Deep interpretability for GWAS
Deepak Sharma, Audrey Durand, Marc-Andr\'e Legault, Louis-Philippe, Lemieux Perreault, Audrey Lema\c{c}on, Marie-Pierre Dub\'e, Joelle Pineau

TL;DR
This paper introduces a deep interpretability method using DeepLIFT to identify known and novel genetic risk factors for diabetes from GWAS data, overcoming challenges in training and interpreting deep models.
Contribution
It presents a novel application of DeepLIFT for interpretability in GWAS, enabling detection of complex genetic interactions associated with diseases.
Findings
Known diabetes risk factors identified
Potential novel genetic associations discovered
Deep models outperform linear models in capturing interactions
Abstract
Genome-Wide Association Studies are typically conducted using linear models to find genetic variants associated with common diseases.
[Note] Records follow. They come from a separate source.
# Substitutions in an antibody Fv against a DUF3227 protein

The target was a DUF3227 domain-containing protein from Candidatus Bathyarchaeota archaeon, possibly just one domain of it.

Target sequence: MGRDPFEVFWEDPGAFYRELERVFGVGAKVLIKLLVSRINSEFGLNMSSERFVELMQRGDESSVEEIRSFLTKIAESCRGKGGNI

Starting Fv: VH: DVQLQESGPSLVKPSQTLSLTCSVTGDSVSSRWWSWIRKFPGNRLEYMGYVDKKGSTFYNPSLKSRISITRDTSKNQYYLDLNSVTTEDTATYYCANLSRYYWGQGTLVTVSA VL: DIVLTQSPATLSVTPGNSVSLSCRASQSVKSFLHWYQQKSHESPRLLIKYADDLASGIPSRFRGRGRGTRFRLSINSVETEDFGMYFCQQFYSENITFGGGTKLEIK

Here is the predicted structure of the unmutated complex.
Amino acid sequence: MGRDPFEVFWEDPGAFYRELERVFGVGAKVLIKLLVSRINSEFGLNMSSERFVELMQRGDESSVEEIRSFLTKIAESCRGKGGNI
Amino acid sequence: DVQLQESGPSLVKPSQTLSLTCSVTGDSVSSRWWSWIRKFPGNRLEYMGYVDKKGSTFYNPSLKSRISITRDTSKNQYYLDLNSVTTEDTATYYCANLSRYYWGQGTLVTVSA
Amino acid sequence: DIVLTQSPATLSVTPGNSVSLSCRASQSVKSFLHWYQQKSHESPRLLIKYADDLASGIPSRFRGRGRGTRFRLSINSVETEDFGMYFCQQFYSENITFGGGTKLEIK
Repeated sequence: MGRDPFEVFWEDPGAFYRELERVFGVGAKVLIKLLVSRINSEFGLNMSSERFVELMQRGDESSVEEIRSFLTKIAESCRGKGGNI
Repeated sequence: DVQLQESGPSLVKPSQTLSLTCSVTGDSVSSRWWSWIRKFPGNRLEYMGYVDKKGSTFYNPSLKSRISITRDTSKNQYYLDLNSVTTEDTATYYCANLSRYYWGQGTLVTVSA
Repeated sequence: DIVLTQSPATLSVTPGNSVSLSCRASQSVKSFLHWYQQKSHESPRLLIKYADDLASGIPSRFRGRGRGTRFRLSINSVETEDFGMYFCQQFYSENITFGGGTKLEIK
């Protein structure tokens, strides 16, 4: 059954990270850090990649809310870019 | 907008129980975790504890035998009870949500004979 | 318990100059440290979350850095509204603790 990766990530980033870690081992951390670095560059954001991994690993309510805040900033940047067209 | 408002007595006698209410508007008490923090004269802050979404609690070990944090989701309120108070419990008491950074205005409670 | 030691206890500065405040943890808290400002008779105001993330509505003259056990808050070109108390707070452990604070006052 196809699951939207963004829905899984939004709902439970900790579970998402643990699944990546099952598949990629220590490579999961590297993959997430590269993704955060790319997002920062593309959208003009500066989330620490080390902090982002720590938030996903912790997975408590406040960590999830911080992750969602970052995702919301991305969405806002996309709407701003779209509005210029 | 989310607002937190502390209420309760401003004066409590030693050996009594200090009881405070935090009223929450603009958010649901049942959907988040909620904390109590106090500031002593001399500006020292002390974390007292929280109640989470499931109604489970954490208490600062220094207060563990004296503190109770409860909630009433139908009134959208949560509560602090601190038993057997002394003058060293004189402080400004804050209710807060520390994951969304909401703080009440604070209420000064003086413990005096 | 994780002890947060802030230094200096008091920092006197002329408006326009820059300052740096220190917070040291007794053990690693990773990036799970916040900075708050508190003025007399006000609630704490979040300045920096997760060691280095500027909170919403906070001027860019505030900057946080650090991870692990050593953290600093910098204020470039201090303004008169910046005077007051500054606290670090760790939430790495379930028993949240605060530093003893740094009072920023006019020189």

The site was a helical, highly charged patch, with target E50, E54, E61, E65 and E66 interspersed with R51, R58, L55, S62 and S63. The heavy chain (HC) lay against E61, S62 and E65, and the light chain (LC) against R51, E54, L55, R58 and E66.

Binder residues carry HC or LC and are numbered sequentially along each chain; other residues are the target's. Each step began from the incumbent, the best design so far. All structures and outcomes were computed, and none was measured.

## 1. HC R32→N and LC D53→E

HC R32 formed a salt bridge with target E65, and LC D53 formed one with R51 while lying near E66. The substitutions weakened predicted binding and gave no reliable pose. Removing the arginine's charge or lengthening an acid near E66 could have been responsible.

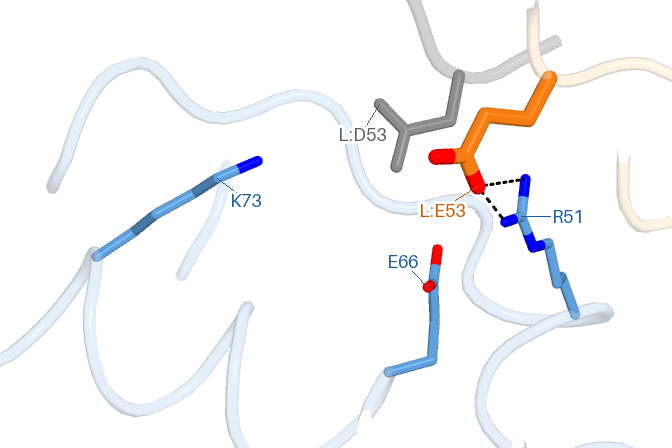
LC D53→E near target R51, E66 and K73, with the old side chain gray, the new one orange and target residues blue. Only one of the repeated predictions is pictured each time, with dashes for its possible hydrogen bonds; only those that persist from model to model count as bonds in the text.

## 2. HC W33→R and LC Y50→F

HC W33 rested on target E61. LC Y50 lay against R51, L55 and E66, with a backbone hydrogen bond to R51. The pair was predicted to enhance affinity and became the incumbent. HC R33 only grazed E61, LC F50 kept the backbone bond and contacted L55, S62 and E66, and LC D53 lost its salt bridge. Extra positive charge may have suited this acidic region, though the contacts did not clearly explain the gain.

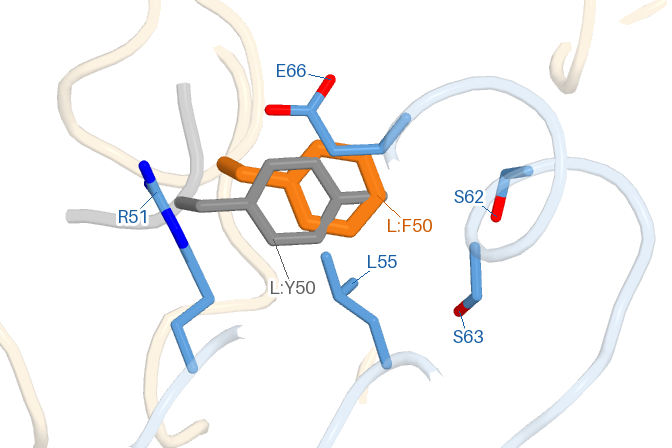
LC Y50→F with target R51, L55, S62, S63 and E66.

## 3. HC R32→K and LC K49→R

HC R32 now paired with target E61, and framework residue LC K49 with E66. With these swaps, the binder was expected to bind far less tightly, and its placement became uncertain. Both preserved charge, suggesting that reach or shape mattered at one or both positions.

In these studies, association testing is done on a variant-by-variant basis, possibly missing out on non-linear interaction effects between variants. Deep networks can be used to model these interactions, but they are difficult to train and interpret on large genetic datasets. We propose a method that uses the gradient based deep interpretability technique named DeepLIFT to show that known diabetes genetic risk factors can be identified using deep models along with possibly novel associations.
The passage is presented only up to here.